Potential Risks and Downsides
Snowflake operates in a fragmented market and therefore competes with companies like Amazon, Google and Microsoft; yet it is dependent on their infrastructure to function. Snowflake sells a database cloud that highly relies on infrastructure from cloud computing platform Amazon Web Services (AWS) and has committed to spending $1.2 billion on technology from AWS. Amazon is making heavy investments in Redshift, a data warehouse product part of AWS and Snowflake’s competitor. Snowflake will be at risk if cloud providers decide to embed certain inter-operating privileges that encourage customers to use their own cloud-based data warehouse over Snowflake. Snowflake has also mentioned that ‘cost of product revenue’ accounted for 94% of its total sales, much of which is going to Amazon. Cost of product revenue primarily consists of third-party cloud infrastructure expenses incurred in connection with our customers’ use of their platform and its deployment and maintenance on public clouds, according to Snowflake’s IPO prospectus. To lessen its reliance on AWS, Snowflake is also using cloud services from Microsoft and Google, but AWS remains Snowflake’s biggest vendor. This should concern investors, as Amazon in its dominant consumer and enterprise businesses to drive out competition.
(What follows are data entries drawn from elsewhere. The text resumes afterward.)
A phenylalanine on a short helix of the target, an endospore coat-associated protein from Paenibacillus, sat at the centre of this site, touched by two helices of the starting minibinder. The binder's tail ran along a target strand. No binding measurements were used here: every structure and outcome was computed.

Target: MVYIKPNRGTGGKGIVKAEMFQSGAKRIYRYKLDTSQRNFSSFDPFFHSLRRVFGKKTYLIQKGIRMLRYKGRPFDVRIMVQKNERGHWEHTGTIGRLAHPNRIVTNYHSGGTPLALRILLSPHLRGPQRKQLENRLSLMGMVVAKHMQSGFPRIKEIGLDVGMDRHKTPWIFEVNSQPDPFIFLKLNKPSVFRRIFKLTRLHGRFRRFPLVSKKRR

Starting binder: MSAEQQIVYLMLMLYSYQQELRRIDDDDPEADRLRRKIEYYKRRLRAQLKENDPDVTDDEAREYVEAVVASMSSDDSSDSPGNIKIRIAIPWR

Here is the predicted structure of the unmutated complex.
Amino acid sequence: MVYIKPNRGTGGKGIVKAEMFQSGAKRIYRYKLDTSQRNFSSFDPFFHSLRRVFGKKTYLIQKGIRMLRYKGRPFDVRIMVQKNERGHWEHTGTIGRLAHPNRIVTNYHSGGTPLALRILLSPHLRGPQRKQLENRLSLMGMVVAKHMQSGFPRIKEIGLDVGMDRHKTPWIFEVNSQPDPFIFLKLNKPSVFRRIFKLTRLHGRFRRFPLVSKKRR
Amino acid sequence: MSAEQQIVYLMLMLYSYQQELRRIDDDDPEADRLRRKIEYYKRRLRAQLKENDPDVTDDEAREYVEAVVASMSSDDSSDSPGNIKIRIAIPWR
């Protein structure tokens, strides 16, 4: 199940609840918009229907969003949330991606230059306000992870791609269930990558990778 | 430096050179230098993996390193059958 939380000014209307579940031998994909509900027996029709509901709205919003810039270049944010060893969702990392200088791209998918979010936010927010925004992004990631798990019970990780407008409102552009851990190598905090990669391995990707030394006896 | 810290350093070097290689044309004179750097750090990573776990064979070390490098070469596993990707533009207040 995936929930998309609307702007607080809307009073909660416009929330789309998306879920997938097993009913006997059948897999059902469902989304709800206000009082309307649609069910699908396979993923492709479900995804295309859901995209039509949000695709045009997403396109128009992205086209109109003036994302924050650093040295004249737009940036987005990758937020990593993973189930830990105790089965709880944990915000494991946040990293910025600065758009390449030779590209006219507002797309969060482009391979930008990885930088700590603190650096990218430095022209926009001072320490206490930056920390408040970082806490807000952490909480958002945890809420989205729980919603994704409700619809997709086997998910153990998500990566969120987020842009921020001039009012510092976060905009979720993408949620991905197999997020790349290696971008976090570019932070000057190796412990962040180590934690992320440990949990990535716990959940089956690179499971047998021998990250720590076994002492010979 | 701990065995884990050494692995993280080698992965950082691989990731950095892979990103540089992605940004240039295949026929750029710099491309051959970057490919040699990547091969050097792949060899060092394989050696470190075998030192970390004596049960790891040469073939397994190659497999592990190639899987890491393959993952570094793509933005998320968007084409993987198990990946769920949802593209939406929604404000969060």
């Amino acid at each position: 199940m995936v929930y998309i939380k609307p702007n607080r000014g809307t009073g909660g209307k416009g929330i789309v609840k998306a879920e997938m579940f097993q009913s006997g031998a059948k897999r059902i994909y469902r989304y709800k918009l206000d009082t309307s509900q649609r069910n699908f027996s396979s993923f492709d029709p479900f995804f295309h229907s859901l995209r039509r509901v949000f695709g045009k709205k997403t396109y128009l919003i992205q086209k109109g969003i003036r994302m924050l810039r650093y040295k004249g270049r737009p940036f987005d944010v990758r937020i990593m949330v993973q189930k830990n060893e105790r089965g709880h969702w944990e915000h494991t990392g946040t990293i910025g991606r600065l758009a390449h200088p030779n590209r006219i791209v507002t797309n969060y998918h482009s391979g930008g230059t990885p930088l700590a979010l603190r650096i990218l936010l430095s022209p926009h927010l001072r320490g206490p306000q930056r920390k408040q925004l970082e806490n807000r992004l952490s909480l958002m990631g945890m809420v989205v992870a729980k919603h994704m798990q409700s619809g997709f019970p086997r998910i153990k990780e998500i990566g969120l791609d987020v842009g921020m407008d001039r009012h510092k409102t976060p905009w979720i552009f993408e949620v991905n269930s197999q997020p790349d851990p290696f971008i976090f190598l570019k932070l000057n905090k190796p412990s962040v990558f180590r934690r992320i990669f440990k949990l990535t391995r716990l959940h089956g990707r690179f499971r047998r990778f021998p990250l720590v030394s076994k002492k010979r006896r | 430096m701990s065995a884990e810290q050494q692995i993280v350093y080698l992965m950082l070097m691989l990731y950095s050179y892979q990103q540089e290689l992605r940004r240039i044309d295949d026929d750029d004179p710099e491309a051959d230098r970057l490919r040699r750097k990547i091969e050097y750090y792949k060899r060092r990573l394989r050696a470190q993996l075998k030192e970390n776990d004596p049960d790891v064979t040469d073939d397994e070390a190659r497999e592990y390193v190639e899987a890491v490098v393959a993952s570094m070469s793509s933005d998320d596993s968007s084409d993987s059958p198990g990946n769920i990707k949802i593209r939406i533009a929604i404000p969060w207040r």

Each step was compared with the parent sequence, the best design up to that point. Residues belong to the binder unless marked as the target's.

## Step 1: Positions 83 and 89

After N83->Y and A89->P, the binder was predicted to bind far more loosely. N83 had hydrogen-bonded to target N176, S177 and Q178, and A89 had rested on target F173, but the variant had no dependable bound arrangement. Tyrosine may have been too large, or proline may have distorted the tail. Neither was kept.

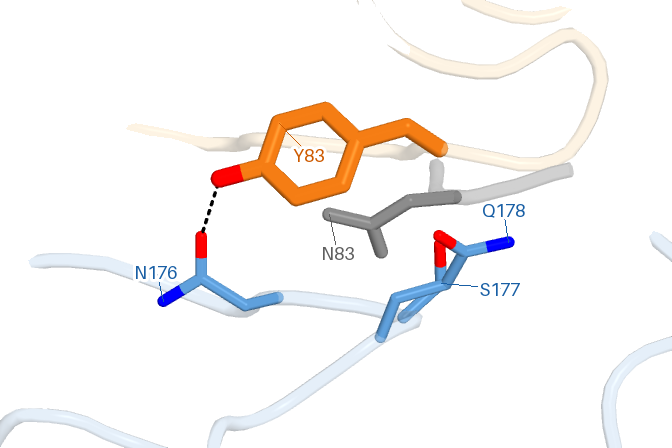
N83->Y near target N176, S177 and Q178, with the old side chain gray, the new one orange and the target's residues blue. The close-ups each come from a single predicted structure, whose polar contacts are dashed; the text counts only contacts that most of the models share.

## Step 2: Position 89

Snowflake’s gross profit margin is around 61.5% of their revenue, which is not particularly high. While their gross profit margin has increased over time and will continue to increase in the near future, their business model may not be successful in the long term if they have to pay public cloud providers for storage and compute infrastructure. The lossed in Fiscal Year 2020 doubled from $178 million in FY2019 to $348.5 million. In the first six months of FY 2021, the net losses were flat period-over-period at $177.2 million. While this can be regarded as an encouraging sign, it could also be seen as Snowflake tightening the belt temporarily for the public offering before returning to the original pace of worsening losses.